Primary care trusts, which control most of the NHS's Ģ90bn budget, will now be encouraged to buy in advice from 14 selected companies on health needs, contracts and local provision.
And among the 14 are some of the most notorious US insurance companies that have been charged with of cherry-picking patients and treatments, squeezing costs and restricting benefits through various stratagems.
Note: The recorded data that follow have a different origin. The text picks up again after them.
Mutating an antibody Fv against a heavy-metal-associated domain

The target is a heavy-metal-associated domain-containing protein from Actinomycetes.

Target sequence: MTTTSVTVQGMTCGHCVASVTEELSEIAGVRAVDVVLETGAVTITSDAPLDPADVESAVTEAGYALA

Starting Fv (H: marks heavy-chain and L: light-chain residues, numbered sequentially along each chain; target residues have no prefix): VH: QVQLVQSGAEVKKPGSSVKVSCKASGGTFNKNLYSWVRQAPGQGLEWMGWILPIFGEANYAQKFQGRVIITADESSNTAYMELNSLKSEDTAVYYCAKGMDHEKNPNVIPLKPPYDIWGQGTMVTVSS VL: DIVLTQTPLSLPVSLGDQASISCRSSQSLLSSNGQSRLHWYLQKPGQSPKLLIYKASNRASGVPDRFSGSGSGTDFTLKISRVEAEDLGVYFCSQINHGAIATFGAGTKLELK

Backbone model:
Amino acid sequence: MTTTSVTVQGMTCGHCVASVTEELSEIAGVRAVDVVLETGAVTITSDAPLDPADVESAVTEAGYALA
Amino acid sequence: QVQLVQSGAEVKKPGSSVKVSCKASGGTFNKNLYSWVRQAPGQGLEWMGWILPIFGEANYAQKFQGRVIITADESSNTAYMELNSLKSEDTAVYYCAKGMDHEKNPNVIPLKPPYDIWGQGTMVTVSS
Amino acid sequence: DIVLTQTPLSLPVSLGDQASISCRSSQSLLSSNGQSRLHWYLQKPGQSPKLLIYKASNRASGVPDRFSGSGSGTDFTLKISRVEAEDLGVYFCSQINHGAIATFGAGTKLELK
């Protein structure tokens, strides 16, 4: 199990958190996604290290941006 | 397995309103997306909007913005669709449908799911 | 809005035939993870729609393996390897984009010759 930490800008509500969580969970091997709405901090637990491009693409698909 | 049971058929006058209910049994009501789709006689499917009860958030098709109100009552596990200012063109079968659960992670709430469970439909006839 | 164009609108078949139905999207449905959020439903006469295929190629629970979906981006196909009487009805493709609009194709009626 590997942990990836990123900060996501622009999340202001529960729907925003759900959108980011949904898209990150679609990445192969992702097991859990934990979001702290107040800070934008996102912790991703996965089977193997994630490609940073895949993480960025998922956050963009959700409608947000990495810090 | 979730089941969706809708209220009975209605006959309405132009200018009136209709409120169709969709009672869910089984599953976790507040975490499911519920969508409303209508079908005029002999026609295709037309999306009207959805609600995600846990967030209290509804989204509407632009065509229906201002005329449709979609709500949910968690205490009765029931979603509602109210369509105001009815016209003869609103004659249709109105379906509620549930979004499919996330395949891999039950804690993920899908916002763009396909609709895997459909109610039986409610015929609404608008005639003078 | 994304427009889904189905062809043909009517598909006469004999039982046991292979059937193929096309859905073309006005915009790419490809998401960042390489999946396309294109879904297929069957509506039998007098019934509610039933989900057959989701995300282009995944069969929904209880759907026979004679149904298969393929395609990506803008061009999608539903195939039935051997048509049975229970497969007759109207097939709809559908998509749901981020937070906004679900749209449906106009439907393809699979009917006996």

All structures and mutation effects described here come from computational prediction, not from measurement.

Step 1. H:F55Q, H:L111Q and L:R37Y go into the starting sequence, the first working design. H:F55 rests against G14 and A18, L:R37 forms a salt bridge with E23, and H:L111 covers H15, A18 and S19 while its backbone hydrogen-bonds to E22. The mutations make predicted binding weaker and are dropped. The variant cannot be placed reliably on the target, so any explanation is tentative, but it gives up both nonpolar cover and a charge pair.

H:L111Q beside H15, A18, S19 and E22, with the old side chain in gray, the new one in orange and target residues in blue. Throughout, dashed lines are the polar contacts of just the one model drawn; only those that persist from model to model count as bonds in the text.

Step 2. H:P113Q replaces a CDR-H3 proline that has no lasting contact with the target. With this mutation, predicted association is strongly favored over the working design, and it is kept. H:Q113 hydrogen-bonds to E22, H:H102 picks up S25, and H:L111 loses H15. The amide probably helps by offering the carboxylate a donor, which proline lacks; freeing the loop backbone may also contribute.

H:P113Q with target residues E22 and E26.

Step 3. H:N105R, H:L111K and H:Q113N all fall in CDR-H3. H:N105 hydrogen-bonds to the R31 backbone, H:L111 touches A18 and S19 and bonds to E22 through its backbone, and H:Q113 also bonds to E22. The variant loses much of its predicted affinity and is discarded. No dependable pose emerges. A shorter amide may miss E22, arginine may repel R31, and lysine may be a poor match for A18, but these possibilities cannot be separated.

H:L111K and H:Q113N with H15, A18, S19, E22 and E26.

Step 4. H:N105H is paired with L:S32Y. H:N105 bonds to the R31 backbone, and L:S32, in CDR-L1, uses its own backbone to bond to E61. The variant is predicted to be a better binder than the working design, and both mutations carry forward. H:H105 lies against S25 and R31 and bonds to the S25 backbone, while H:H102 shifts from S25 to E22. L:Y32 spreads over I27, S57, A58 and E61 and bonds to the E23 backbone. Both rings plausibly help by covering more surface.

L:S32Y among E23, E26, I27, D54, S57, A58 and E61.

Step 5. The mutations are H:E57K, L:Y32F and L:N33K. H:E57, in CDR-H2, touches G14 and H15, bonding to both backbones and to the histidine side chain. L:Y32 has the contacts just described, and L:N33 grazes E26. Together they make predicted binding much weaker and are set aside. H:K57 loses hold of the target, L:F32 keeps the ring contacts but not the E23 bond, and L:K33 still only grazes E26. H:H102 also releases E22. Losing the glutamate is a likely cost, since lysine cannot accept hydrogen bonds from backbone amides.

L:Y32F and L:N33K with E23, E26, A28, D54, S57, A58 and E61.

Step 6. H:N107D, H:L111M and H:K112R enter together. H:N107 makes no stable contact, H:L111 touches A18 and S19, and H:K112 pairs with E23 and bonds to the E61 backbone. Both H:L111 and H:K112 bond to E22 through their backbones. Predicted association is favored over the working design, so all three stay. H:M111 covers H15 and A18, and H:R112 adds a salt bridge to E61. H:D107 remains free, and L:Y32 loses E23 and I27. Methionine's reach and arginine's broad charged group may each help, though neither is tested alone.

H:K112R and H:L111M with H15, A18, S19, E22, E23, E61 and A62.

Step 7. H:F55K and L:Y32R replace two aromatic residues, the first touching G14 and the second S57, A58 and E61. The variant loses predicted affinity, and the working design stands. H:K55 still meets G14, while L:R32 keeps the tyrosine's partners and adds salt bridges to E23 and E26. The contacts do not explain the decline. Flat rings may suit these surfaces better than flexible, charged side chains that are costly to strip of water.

They have been fined too for seeking to cheat patients and for indulging in Medicare fraud.
Potentially, these corporations could even take over the management of the heart of the NHS, under the new plans announced by the Gordon Brown government.
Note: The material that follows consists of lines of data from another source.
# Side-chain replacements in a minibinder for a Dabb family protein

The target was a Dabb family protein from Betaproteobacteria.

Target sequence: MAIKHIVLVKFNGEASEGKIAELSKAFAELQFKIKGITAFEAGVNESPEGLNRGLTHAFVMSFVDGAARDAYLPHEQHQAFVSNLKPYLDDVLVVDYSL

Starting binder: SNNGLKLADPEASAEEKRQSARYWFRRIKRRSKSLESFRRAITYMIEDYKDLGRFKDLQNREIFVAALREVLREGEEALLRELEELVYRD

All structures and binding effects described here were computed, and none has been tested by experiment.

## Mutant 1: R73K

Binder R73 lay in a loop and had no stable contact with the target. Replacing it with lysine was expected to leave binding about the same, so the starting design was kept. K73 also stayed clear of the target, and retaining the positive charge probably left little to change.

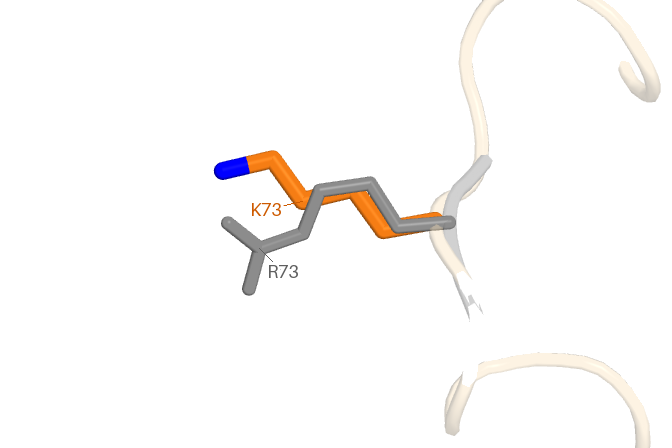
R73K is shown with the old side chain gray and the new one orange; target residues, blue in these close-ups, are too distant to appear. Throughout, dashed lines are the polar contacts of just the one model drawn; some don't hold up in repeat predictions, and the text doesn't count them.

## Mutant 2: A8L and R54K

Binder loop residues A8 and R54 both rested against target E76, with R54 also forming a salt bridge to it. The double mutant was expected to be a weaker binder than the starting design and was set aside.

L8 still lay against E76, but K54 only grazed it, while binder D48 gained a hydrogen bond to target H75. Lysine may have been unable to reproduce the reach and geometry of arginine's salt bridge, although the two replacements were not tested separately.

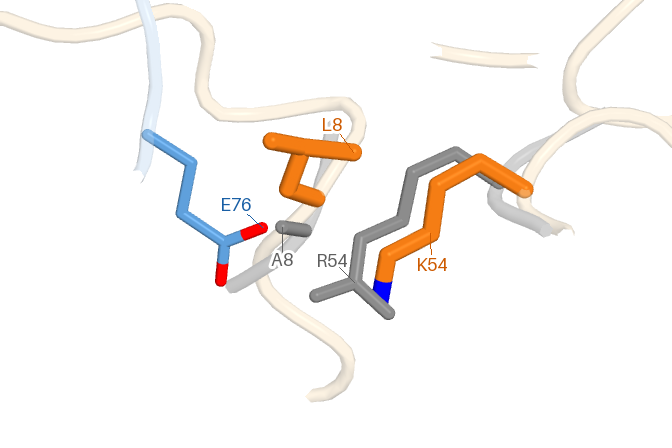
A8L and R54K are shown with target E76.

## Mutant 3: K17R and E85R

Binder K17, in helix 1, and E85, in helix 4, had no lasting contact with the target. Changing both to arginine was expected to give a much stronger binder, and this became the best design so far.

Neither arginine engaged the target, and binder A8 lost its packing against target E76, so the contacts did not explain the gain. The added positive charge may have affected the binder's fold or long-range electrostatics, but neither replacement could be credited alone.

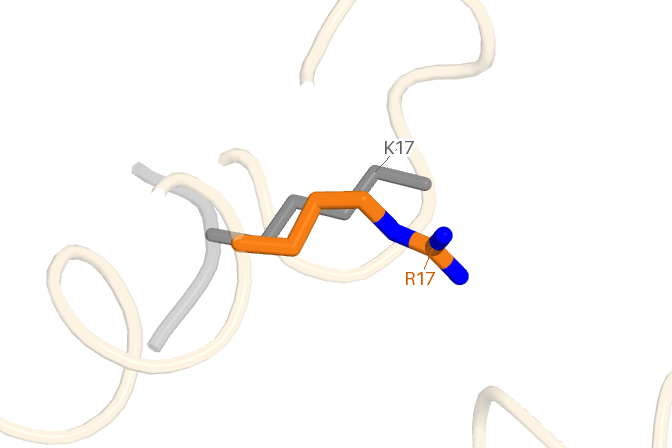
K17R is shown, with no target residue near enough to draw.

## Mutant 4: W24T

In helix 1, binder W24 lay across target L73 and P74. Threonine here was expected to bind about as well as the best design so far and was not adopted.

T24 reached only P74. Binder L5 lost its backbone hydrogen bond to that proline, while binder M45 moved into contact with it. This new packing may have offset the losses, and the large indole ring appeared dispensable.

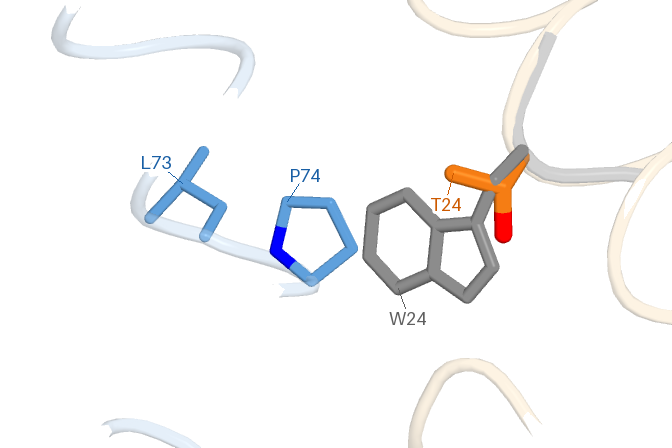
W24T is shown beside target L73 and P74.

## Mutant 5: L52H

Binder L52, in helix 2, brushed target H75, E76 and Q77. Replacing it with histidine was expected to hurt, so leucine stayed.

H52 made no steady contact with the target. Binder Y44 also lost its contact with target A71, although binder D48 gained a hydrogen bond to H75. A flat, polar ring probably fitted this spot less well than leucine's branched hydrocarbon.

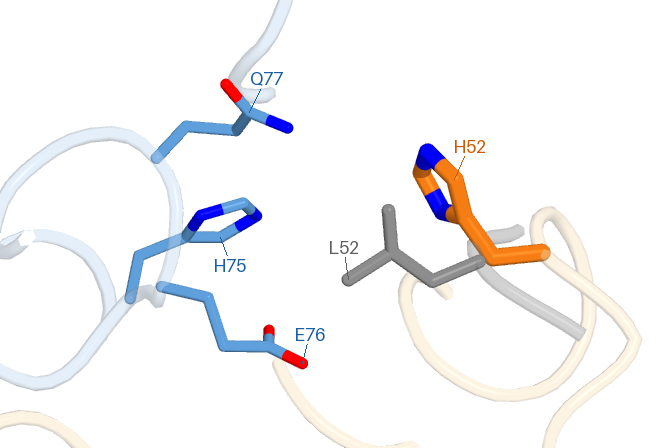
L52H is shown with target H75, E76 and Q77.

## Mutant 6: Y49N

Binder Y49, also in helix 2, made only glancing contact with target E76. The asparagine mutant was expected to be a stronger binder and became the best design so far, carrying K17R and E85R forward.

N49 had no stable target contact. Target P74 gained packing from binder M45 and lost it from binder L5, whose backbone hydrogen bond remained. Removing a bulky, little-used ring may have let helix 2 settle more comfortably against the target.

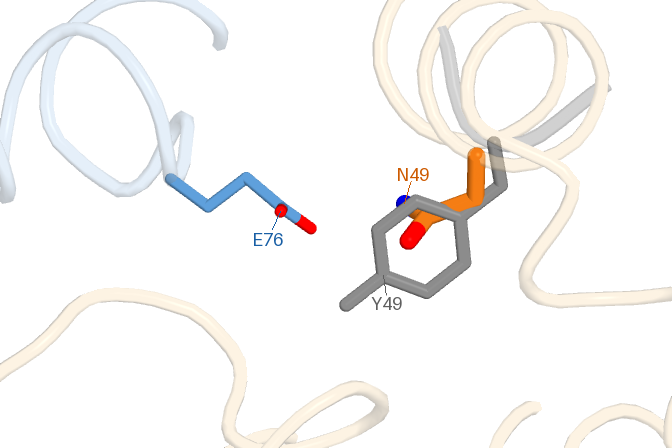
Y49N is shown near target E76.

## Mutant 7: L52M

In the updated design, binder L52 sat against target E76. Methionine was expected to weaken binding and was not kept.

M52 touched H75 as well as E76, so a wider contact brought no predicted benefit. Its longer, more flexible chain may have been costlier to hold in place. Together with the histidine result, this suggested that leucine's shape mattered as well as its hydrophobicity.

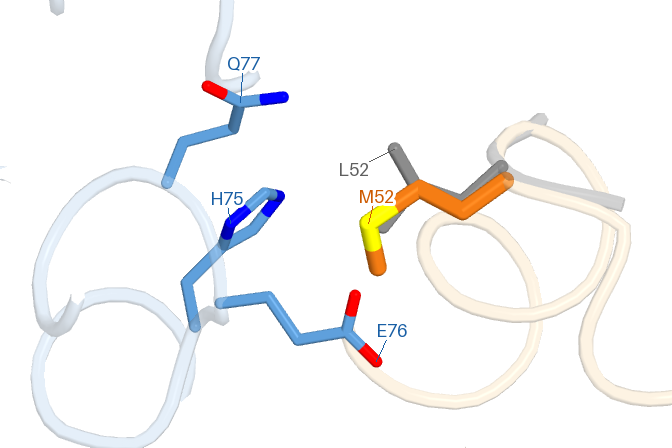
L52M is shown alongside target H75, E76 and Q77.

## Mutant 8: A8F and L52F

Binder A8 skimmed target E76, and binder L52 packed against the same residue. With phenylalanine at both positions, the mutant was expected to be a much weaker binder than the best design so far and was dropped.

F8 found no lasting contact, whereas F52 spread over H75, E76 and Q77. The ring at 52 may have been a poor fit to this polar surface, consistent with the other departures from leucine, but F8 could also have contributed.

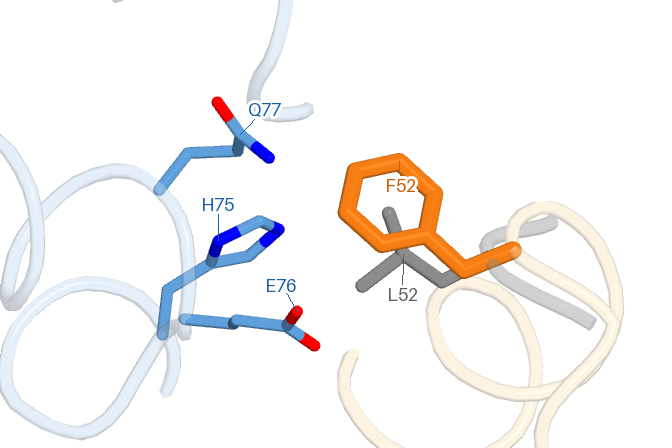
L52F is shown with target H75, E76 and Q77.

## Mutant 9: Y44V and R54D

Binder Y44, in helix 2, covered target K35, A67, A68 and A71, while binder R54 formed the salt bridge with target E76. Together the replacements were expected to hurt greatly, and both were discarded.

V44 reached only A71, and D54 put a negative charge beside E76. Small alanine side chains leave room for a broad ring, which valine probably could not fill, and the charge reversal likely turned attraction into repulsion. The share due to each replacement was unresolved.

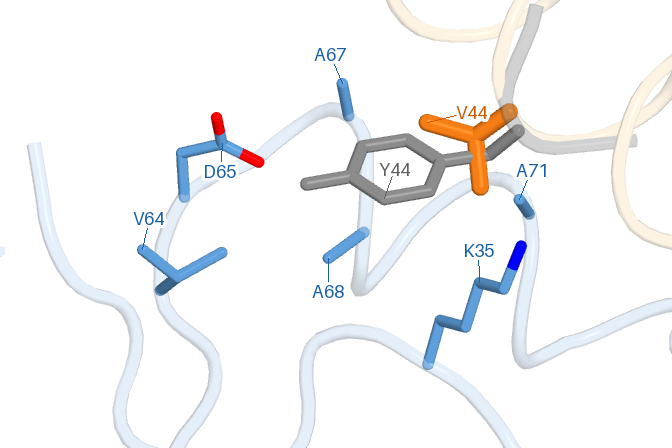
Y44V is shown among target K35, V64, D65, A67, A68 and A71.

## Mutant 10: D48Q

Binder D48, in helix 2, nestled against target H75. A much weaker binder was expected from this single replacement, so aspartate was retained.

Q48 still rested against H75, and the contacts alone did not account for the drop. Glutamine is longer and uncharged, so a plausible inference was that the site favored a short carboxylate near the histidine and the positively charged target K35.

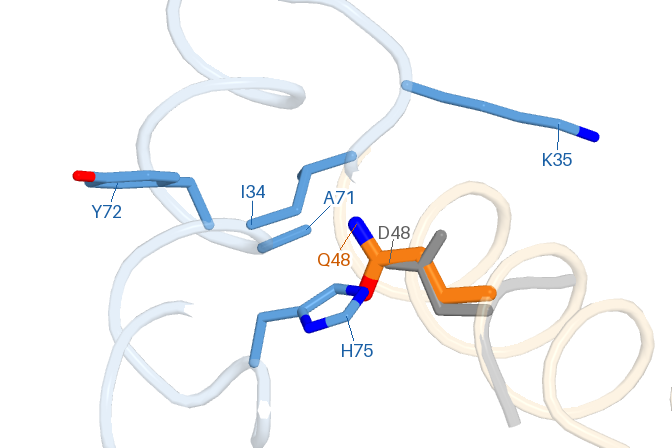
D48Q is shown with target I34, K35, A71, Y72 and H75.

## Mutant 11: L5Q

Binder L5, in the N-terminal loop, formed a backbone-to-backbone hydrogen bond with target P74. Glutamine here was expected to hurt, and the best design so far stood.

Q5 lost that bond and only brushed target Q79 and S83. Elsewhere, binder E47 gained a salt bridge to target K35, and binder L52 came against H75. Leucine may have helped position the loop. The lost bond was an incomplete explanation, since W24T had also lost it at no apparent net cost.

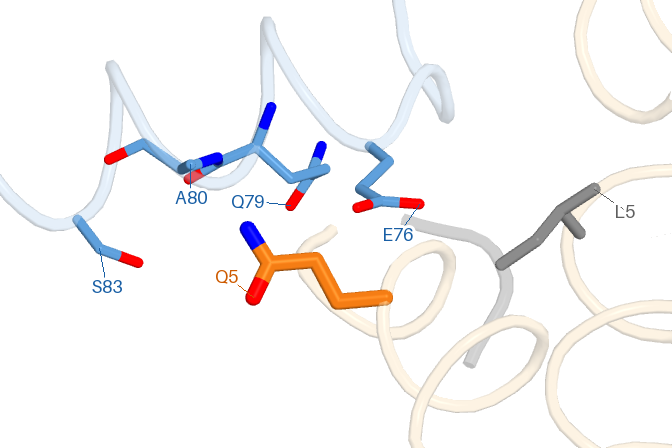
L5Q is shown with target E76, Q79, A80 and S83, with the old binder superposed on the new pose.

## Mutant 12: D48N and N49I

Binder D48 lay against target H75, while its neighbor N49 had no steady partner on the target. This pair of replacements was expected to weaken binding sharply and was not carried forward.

Under the banner of choice and reform, New Labour has struggled to create an artificial market in health and turn an integrated system of universal provision into a tax-funded insurance system tailored to the private sector.
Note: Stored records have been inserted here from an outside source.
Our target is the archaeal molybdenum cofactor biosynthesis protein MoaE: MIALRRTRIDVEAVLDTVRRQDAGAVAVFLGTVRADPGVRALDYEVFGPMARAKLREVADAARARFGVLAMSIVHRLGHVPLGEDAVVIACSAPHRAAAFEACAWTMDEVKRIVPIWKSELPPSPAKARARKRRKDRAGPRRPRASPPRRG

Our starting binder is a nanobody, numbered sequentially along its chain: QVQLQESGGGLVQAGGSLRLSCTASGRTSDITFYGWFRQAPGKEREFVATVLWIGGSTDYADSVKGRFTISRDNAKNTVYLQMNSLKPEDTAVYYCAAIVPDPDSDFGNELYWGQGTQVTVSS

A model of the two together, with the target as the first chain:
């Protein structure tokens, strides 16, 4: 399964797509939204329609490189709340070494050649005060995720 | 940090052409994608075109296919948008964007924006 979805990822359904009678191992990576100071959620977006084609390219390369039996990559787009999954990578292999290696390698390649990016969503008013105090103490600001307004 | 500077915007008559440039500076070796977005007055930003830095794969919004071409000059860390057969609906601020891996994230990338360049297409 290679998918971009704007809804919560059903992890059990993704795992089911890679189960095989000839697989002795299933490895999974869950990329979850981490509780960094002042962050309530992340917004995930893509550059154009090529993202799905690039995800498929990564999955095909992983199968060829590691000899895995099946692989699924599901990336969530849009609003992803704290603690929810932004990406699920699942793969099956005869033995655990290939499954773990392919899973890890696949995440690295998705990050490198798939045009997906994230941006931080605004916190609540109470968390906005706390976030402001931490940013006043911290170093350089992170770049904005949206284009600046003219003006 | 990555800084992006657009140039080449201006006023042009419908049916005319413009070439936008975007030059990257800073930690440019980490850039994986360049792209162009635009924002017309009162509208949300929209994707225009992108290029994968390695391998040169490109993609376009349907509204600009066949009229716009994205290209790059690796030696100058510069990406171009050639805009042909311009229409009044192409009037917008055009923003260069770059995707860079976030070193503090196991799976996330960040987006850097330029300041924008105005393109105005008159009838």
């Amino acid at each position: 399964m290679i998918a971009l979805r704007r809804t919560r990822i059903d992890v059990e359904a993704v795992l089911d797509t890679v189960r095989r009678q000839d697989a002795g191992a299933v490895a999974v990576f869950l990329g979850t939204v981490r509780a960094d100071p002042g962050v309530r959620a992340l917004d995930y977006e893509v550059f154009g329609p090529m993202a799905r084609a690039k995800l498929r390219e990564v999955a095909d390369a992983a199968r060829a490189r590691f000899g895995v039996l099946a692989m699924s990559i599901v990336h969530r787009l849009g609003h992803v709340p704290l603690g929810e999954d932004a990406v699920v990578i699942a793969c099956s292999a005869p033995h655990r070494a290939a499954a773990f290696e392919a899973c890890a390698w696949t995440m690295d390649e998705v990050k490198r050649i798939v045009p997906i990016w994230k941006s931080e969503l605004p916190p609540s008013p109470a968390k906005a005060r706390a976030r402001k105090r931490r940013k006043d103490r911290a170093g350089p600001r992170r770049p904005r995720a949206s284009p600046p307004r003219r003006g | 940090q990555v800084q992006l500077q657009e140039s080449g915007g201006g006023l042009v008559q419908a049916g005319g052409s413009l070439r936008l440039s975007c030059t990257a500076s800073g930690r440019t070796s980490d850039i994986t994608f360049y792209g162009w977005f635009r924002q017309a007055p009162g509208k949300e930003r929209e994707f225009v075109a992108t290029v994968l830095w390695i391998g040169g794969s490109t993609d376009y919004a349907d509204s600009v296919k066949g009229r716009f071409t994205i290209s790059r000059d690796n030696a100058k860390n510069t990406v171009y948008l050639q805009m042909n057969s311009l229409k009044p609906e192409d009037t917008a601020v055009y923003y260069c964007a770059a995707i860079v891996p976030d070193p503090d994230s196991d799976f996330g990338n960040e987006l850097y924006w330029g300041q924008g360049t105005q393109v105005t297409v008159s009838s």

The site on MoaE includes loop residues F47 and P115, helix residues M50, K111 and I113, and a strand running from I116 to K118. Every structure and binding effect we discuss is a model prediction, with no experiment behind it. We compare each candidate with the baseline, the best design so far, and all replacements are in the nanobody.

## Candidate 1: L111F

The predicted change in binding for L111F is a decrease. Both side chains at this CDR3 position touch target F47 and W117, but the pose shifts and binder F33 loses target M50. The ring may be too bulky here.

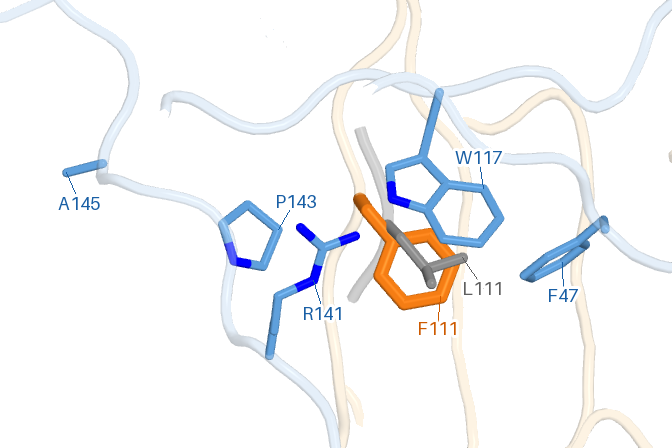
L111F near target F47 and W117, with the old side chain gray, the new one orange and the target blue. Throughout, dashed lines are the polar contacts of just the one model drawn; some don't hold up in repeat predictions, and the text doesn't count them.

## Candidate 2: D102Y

The move to outsource service commissioning will now pave the way for private companies to decide the range of services provided and use their access to information to pick the most profitable services to bid for in other areas. Allyson Pollock, head of Edinburgh University's international health policy centre, calls it the "last piece in a jigsaw" that opens the door to a US-style healthcare management.
Ministers have always insisted that using private companies is all about improving services and value for money. But the evidence is that far from making better use of the extra cash pumped into the health service, privatisation has been expensive, inefficient, destabilising, unaccountable and led to closures, cuts and job losses, notes Seumas Milne, writing in the Guardian.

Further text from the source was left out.